The cartoon, which is making the rounds on conservative sites and provoking the ire of progressives, depicts an unflattering, muscle bound, manly looking Mrs. Obama next to a sexy, ultra feminine Mrs. Trump. The caption says “Make the First Lady great again.”
The cartoon clearly depicts that how these two women look is the most important contribution they make to the country.
Why are looks even discussed when we talk about any First Lady? Why is Mrs. Obama not recognized for her accomplishments before and during her White House tenure?
Mrs. Obama has two Ivy League degrees. Her career has been on hold while she has faithfully and effectively taken on initiatives to help our country. Childhood obesity has decreased since her program to address it began. Her commitment to military families has enriched the lives of thousands. But the focus is on how she looks, which brings us to the next point.
Melania Trump is the embodiment of the white standard of beauty. If beauty is what constitutes a great First Lady, and it isn’t, there is nothing Michelle Obama can do to meet this standard. It is physically impossible.
The cartoonist, like many before him who mock the appearance of Mrs. Obama, do so with no hint of an ability or willingness to examine their own prejudices about what constitutes beauty. Black women who are considered beautiful in our modern context almost always have features that closely match the white standard of beauty—light skin, long hair, smaller noses, and a slender frame.
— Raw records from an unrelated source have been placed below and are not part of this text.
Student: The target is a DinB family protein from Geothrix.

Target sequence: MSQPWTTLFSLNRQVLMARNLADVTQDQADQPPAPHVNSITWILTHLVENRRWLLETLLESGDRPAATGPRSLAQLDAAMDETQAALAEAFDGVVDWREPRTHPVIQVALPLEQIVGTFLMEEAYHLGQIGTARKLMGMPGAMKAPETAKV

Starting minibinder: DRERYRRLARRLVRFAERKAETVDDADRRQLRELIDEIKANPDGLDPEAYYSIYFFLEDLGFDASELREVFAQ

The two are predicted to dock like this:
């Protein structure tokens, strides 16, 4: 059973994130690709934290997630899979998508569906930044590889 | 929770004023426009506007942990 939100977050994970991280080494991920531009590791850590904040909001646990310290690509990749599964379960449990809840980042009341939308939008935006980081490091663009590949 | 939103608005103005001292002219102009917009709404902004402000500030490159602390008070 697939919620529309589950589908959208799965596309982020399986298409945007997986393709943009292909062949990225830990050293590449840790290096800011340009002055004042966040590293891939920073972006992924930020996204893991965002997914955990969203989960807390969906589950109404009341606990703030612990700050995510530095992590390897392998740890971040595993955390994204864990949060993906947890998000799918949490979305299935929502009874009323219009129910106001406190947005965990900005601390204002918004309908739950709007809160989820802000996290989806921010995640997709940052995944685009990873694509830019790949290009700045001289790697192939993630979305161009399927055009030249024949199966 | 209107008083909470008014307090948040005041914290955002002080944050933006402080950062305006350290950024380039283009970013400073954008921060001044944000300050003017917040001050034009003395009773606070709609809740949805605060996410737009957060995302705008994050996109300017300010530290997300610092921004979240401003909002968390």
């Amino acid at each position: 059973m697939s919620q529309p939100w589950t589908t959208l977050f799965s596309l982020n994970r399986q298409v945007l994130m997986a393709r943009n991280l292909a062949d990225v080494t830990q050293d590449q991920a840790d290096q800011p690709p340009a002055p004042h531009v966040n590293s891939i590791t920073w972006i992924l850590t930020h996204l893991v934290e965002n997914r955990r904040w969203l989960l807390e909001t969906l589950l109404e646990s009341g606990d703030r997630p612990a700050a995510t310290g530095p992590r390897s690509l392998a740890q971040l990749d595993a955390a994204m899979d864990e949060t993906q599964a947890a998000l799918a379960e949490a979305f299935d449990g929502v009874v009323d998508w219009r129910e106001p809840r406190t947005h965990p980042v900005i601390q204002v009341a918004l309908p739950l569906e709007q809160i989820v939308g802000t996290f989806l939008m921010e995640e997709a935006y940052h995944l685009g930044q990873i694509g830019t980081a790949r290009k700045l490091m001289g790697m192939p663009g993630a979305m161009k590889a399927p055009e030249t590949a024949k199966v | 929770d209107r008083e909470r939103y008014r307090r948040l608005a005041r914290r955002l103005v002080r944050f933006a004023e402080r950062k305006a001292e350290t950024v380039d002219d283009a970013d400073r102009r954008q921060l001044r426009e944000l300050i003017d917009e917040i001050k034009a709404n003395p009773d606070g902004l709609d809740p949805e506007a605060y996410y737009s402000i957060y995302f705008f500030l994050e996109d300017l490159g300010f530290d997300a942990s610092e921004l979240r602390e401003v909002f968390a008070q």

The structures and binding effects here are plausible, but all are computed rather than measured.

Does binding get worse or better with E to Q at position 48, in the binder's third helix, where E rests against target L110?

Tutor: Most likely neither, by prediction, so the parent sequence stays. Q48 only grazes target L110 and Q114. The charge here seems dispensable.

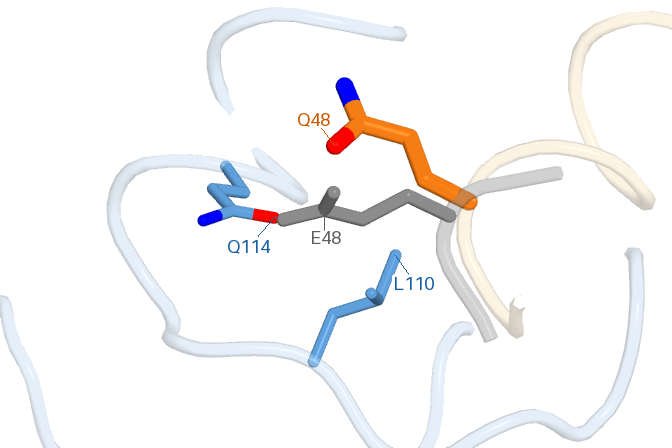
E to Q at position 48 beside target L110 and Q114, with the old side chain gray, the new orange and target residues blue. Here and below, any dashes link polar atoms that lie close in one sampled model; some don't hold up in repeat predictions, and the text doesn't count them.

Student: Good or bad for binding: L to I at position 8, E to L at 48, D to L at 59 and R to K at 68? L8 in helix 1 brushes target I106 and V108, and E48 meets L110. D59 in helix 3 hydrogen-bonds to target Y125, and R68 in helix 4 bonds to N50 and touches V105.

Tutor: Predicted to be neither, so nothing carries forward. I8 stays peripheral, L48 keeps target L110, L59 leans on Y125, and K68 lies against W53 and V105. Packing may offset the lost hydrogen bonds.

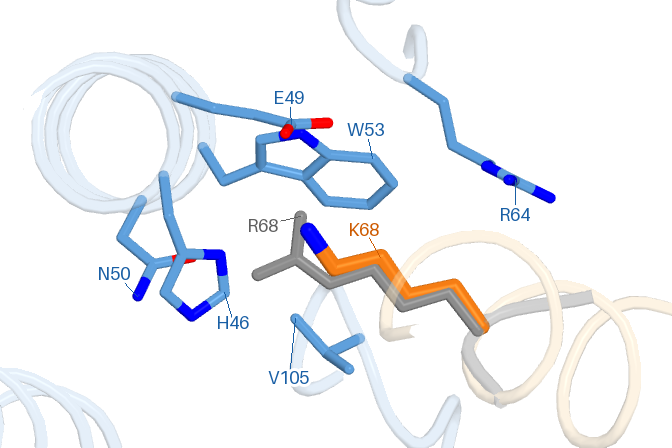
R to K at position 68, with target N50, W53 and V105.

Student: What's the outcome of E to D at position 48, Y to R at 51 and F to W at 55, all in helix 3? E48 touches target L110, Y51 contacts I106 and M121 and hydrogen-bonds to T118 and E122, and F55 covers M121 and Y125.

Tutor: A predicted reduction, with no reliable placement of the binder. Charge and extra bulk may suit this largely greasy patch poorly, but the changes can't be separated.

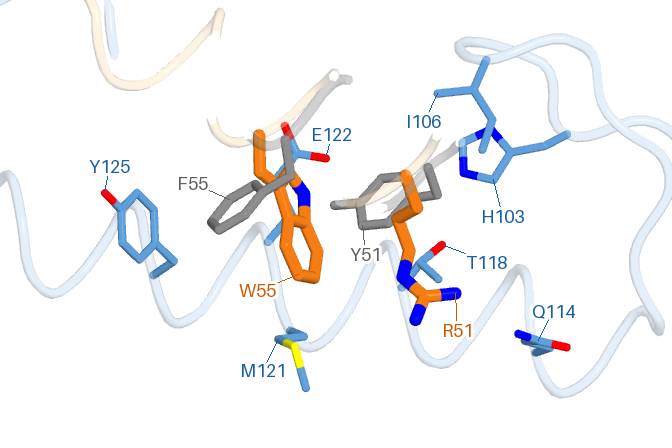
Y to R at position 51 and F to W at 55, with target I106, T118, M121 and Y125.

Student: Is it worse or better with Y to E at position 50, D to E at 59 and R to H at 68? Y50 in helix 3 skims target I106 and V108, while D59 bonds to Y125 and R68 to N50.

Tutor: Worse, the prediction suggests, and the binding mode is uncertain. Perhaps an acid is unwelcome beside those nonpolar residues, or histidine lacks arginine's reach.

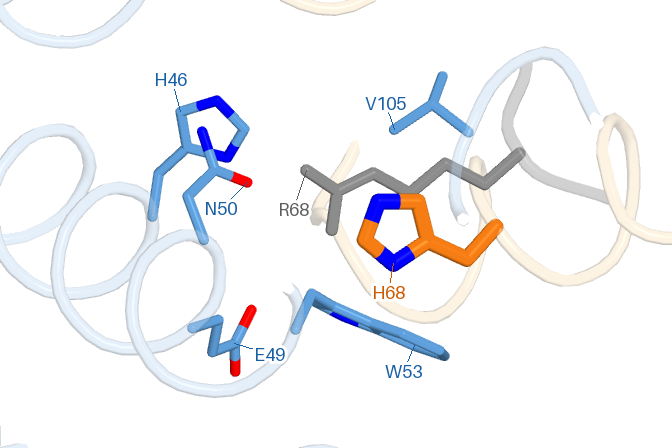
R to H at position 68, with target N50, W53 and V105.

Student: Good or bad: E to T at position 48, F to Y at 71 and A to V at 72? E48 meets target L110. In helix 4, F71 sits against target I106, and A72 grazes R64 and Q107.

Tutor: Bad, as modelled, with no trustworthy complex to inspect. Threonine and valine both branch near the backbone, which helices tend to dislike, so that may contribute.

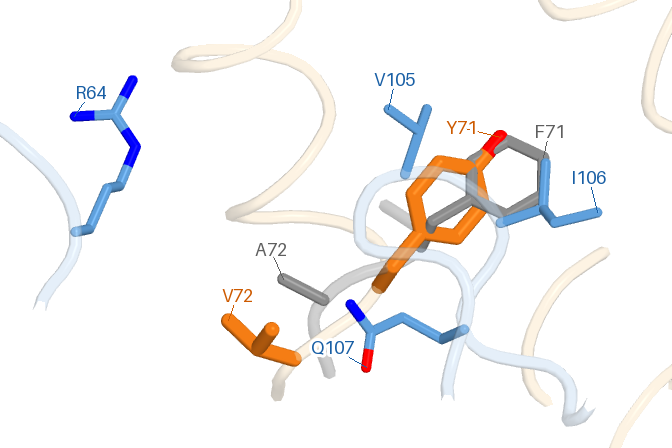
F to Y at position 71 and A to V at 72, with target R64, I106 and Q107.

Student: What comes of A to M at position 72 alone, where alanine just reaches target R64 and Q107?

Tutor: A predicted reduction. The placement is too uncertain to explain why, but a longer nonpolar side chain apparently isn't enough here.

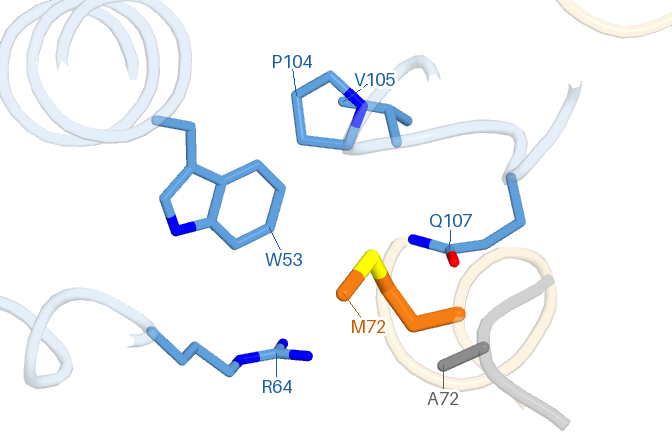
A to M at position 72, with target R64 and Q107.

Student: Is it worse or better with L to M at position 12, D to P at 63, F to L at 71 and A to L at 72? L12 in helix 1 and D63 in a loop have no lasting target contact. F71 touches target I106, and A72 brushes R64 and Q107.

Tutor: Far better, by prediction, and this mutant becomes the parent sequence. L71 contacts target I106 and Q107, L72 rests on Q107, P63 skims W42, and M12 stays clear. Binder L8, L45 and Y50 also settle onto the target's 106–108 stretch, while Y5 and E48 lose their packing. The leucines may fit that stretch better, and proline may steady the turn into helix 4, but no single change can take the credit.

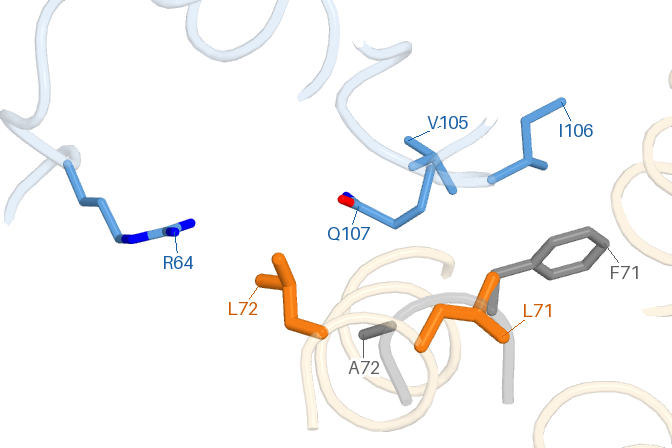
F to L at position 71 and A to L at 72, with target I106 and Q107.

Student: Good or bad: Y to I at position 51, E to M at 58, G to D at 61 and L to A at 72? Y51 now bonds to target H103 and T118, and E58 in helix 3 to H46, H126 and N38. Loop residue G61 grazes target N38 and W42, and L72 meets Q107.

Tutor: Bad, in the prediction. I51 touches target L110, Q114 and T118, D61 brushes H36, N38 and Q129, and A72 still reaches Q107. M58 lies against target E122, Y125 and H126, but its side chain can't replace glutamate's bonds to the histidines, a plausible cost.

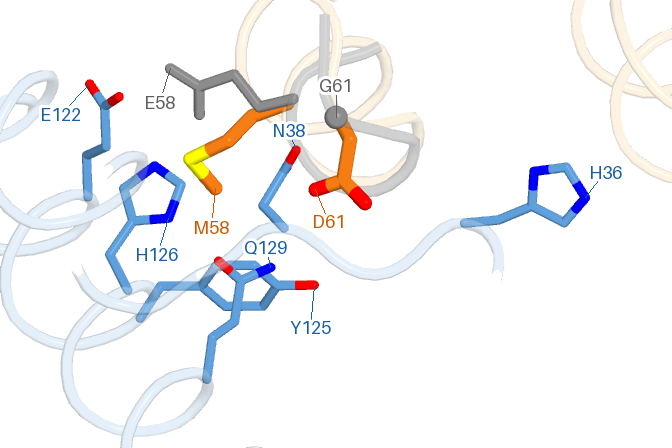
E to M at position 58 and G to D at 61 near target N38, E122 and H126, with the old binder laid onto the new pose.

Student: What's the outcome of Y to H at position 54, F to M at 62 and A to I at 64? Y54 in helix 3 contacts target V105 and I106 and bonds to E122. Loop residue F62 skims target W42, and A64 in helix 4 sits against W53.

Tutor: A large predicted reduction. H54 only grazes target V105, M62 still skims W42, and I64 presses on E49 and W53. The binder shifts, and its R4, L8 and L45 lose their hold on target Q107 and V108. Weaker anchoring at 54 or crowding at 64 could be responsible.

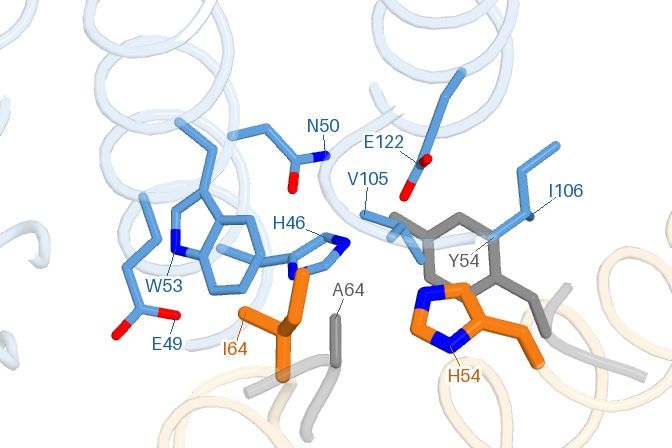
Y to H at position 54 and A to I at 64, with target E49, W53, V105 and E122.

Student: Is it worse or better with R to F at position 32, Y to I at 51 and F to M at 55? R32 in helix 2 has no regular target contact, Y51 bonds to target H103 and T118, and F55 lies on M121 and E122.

Last year, 16-year old feminist and actress Amandla Stenberg said it best in an Instagram post that went viral:
“Black features are beautiful. Black women are not. White women are paragons of virtue and desire. Black women are objects of fetishism and brutality,” Stenberg wrote. “This, at least, seems to be the mentality surrounding black femininity and beauty in a society built upon eurocentric beauty standards.”
Garrison, an independent political cartoonist, is acutely aware that he is considered racist in many circles. On his website, he says he is the “target of an ongoing smear campaign to ruin his online reputation and his career as a commercial artist.” He maintains that he is not racist.
He may not be, but this cartoon sure is.